⟨
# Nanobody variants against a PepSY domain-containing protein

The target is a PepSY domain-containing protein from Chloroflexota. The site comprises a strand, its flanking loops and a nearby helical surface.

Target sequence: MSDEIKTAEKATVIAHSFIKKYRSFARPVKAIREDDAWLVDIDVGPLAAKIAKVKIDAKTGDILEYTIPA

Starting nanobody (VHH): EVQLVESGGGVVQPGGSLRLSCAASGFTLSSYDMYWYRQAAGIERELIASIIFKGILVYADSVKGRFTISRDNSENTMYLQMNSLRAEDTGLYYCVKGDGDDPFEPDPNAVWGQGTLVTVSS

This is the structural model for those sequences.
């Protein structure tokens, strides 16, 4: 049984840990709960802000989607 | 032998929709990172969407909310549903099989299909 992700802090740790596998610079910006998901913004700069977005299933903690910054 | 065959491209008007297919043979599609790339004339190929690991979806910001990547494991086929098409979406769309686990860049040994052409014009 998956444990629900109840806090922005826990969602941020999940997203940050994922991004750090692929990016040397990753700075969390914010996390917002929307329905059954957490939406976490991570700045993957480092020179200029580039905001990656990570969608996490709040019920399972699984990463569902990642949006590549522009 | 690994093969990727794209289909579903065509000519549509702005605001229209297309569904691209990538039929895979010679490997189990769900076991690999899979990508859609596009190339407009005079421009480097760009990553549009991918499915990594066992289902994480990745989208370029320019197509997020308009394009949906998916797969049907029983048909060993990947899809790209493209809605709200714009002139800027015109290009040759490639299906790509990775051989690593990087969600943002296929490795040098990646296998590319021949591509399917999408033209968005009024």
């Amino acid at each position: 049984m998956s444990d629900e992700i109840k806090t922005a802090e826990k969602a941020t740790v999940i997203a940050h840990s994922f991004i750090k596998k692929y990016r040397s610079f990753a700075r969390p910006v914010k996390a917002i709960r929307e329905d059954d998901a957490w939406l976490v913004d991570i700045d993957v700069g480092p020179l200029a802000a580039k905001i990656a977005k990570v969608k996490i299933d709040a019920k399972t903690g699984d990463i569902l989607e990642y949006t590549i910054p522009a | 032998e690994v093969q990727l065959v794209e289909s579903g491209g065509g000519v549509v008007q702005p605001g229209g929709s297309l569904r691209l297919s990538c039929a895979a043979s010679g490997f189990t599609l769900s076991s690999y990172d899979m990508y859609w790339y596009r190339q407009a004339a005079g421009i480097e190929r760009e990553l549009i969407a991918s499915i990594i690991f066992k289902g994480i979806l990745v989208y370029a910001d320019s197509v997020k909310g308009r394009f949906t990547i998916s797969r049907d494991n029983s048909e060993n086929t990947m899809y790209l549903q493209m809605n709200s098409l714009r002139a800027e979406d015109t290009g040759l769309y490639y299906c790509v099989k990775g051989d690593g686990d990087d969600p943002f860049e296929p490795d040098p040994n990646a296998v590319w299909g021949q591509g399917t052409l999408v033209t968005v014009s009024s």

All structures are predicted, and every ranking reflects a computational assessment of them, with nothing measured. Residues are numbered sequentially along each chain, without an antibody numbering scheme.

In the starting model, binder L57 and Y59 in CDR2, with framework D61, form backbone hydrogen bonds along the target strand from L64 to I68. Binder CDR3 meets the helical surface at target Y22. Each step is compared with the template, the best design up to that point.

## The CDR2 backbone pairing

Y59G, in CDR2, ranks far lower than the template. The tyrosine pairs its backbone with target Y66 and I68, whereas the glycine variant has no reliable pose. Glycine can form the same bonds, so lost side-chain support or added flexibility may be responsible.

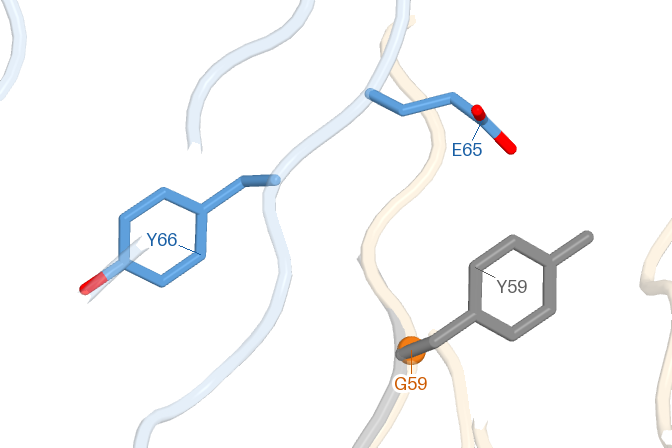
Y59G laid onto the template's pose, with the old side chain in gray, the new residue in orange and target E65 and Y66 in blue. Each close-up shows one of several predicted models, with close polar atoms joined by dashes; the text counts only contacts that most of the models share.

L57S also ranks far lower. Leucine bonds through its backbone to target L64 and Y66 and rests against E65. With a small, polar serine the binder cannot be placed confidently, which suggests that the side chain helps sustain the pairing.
⟩
▸ WHAT IS REQUIRED:
Show all lines above containing "pose".

▸ ANSWER:
Y59G, in CDR2, ranks far lower than the template. The tyrosine pairs its backbone with target Y66 and I68, whereas the glycine variant has no reliable pose. Glycine can form the same bonds, so lost side-chain support or added flexibility may be responsible.
Y59G laid onto the template's pose, with the old side chain in gray, the new residue in orange and target E65 and Y66 in blue. Each close-up shows one of several predicted models, with close polar atoms joined by dashes; the text counts only contacts that most of the models share.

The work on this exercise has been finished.